Stopping to look around I can see nothing to cause my sense of being watched. The sun is hot on my head causing an itch. It won’t help much to scratch unless I move to some shade. I need to finish weeding this section, and then I can quit for the day. The feeling of being watch persists so strongly I almost make a run for my room. My stubbornness won’t let me leave ‘til the job is done.
Every few minutes I stop to look around, hoping to catch whoever is watching me. Frustrated and on edge I work faster. The sweat rolls into my eyes causing them to burn. Just a minute or two more and I’ll be finished. That’s all I need. A few more weeds to pull and I’m done.
As I stagger to my room, exhausted from the heat and activity, the feeling of being watched is stronger than ever. I still can’t see anyone. Once inside, the door locks. A long, lukewarm shower refreshes me and I laugh at my paranoia. Not having felt this way before, I don’t understand what is happening to me. Finally, dressed only in my underwear, I relax in my chair.
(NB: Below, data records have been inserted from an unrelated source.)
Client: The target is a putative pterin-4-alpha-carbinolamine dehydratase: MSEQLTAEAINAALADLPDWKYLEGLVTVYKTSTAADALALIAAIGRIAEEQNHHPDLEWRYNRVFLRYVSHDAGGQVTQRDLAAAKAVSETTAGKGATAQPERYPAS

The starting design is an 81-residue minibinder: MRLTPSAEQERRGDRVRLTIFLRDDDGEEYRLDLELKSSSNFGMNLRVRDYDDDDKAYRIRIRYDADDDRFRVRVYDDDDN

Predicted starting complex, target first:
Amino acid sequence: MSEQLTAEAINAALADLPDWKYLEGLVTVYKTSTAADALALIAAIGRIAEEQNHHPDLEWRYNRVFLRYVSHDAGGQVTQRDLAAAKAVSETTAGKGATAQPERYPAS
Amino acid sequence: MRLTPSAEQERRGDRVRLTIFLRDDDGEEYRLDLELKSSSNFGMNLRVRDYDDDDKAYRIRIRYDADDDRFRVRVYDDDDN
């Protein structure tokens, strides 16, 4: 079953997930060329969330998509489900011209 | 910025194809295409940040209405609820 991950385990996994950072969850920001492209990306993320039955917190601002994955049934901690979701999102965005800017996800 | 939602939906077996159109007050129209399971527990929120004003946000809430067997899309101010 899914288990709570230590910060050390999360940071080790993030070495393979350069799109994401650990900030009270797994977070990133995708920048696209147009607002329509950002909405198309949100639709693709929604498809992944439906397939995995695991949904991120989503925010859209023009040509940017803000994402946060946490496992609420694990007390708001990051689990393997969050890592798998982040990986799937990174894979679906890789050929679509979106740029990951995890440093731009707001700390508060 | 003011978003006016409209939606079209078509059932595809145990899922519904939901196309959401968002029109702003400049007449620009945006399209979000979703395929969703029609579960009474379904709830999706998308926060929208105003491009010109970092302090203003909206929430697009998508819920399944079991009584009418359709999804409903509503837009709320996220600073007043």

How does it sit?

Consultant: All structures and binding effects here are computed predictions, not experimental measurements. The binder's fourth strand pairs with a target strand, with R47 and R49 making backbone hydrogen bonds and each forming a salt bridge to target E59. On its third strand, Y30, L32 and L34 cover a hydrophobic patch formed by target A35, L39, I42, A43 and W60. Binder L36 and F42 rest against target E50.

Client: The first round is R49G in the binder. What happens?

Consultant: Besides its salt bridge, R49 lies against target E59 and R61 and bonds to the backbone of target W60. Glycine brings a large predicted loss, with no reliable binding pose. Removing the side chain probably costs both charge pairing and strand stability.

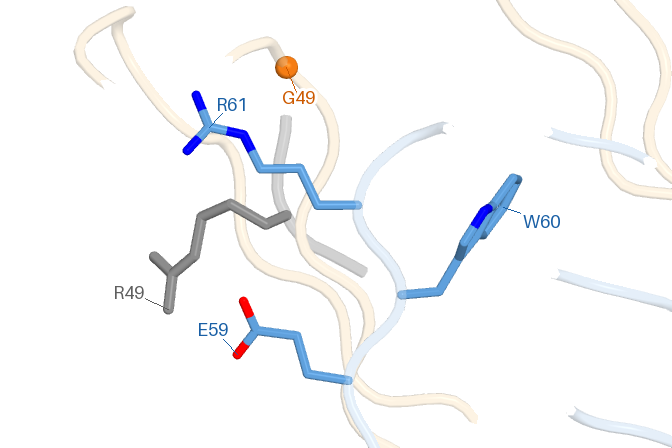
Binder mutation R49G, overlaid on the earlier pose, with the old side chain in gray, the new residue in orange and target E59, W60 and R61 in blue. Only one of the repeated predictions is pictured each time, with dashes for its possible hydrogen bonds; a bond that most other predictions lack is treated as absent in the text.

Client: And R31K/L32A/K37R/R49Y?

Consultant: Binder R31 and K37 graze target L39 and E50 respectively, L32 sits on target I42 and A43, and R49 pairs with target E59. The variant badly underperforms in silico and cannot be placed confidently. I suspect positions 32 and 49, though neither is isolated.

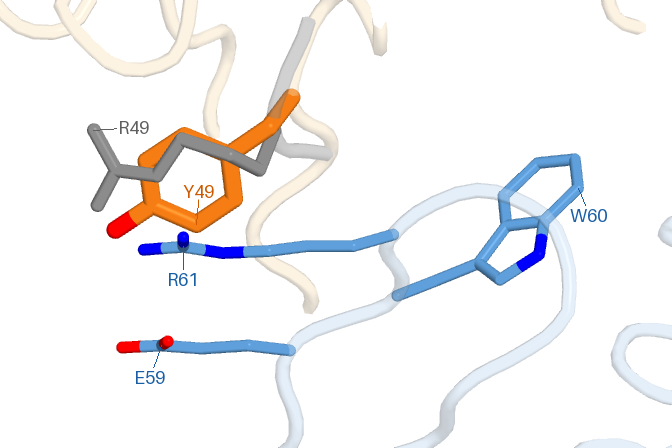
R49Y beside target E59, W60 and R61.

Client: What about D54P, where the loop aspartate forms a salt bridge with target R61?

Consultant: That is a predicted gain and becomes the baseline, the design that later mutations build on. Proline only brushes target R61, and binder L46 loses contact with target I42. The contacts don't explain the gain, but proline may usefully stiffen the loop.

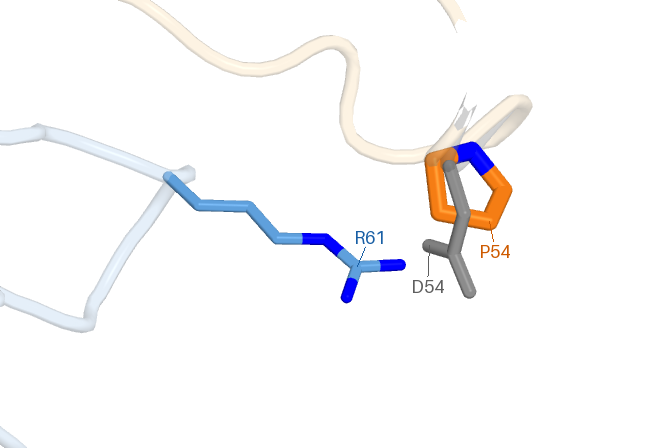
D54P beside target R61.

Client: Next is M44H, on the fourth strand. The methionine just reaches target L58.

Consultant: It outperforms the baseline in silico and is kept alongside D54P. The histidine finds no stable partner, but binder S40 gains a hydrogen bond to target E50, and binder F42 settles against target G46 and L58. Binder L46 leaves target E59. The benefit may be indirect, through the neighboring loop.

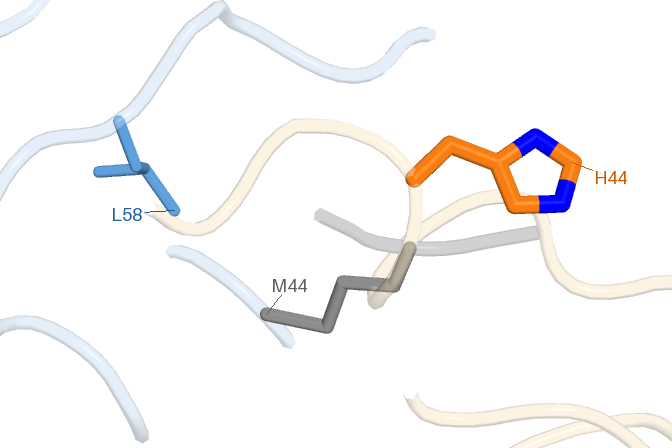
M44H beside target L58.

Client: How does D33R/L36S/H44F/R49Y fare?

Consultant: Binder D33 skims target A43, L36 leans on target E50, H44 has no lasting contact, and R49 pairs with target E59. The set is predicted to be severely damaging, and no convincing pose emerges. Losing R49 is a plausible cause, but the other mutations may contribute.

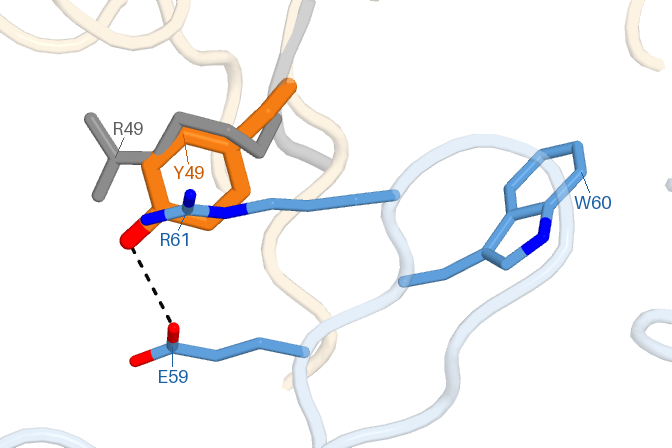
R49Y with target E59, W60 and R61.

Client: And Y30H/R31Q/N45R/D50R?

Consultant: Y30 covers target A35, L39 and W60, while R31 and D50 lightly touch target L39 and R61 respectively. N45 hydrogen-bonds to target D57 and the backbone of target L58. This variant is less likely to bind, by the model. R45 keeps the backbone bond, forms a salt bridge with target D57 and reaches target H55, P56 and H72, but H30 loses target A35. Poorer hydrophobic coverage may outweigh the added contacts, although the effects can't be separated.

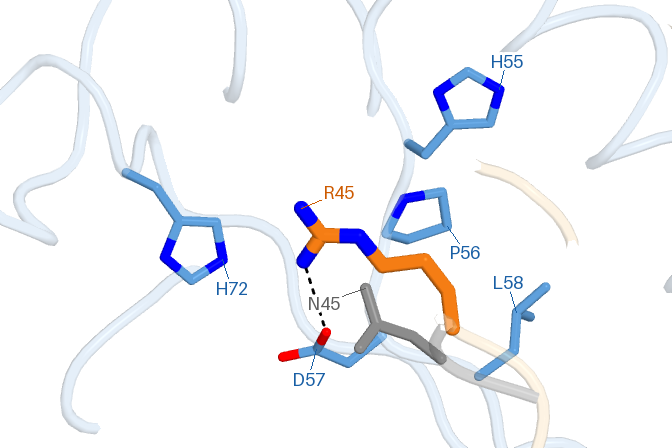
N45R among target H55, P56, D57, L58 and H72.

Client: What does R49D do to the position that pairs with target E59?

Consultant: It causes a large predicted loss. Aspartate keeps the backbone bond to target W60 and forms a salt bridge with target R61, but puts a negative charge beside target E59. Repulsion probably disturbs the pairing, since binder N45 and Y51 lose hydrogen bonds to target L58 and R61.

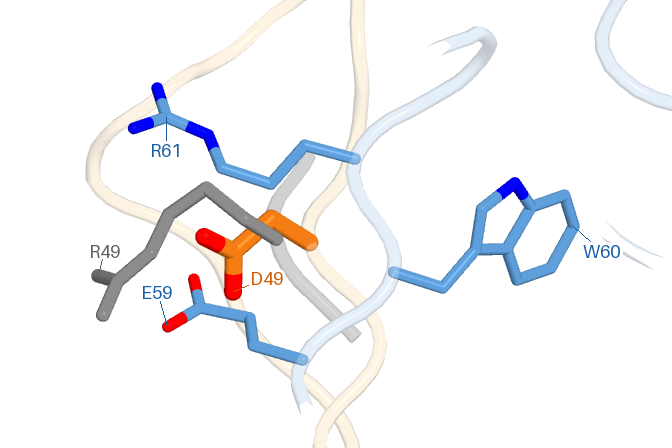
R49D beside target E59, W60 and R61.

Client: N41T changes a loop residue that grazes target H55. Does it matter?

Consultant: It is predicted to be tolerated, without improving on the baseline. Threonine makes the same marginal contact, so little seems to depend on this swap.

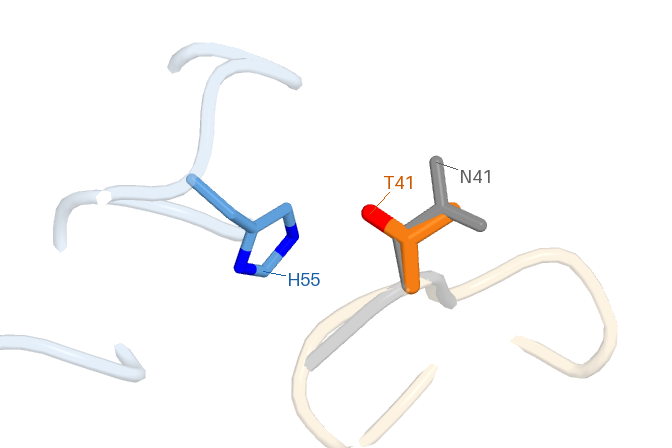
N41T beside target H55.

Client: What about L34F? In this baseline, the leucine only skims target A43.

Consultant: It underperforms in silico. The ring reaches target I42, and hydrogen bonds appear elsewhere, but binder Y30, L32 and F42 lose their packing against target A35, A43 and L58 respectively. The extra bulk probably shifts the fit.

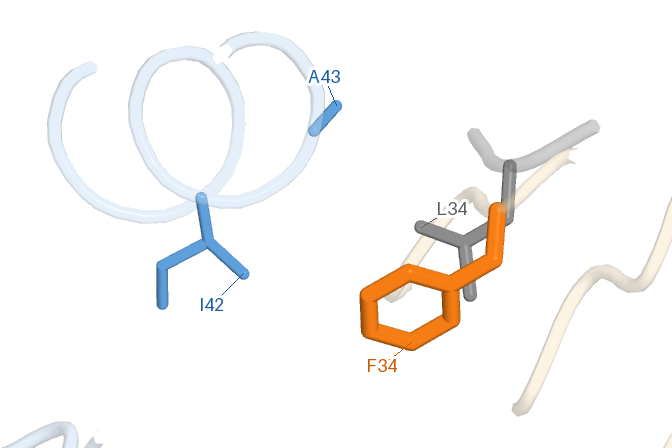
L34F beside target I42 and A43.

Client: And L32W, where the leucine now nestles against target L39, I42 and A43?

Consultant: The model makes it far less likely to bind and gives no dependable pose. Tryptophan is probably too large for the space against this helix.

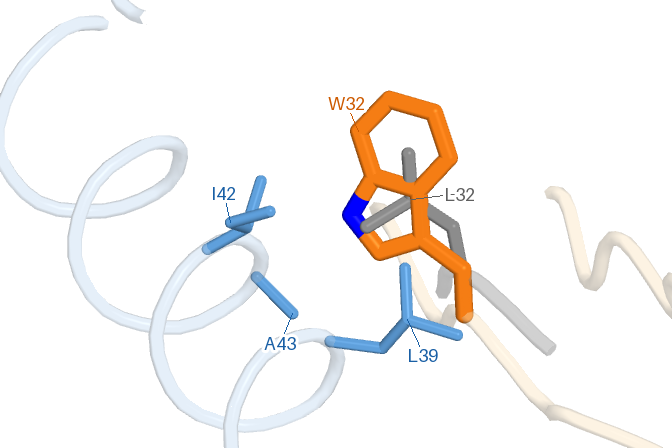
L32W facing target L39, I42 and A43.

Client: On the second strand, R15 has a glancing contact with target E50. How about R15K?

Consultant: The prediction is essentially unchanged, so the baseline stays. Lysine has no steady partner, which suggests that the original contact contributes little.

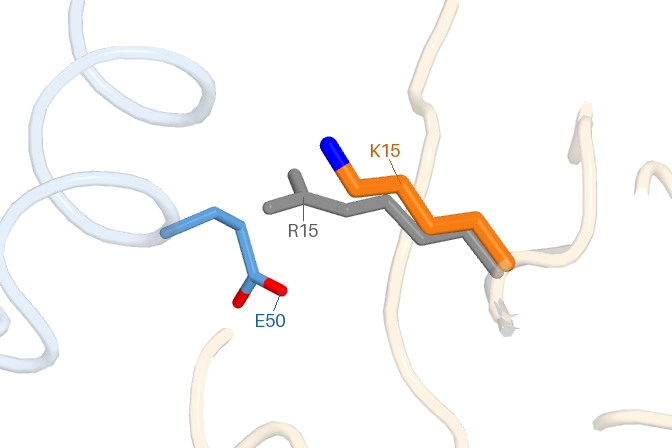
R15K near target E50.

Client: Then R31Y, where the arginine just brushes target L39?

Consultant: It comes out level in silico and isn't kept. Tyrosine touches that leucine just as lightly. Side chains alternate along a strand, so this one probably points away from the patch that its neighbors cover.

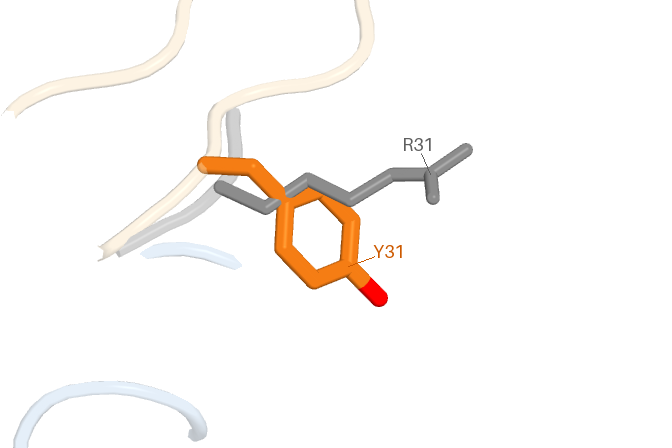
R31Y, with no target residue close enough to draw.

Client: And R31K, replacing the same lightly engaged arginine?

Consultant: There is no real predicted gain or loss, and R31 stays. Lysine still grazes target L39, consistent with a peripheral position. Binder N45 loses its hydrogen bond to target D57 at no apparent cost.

Then the feeling of being watched returns.
I scan the room, searching for the source of my discomfort. It’s a small space with a bunk attached to the wall. There are two doors but I am only allowed to use one at a set time each day. Near the ceiling is a long, narrow window that lets in a scant amount of light. It does not open. High on another wall is a small TV screen that fits flush. There are no controls. Behind my chair is a shower and toilet. By the door I can’t use is a wide shelf bolted to the wall with a 3 x 12 inch opening above it. There is a flap on the outside that closes when not in use. My meals are served there, such as they are. A stool is bolted to the floor by the shelf. That’s it. No place for anyone or anything to hide.
There is no clock and I’m not allowed a watch so I have no concept of the passage of time. At certain times of the day a program appears on the TV screen but I have no choice of what to watch. Once a day I am let out to a walled in area where I can exercise or weed in a patch of dirt. Nothing grows there but weeds. It’s my job to get rid of them.
As I sit and look around my space, my rage explodes and I try to tear the fabric on the chair but it is too tight. I lunge from my chair and start pounding on the walls, profanity spewing from my mouth. All I manage to do is hurt my hands, which increases my rage.
The flap opens and a tranquilizer gun shoots a pellet into my shoulder. I am immobilized and drop to the floor, helpless. As my rage recedes, I remember where I am and why. This will be the rest of my life. I can see no one nor talk to anyone. Complete isolation. And I am being watched…at all times.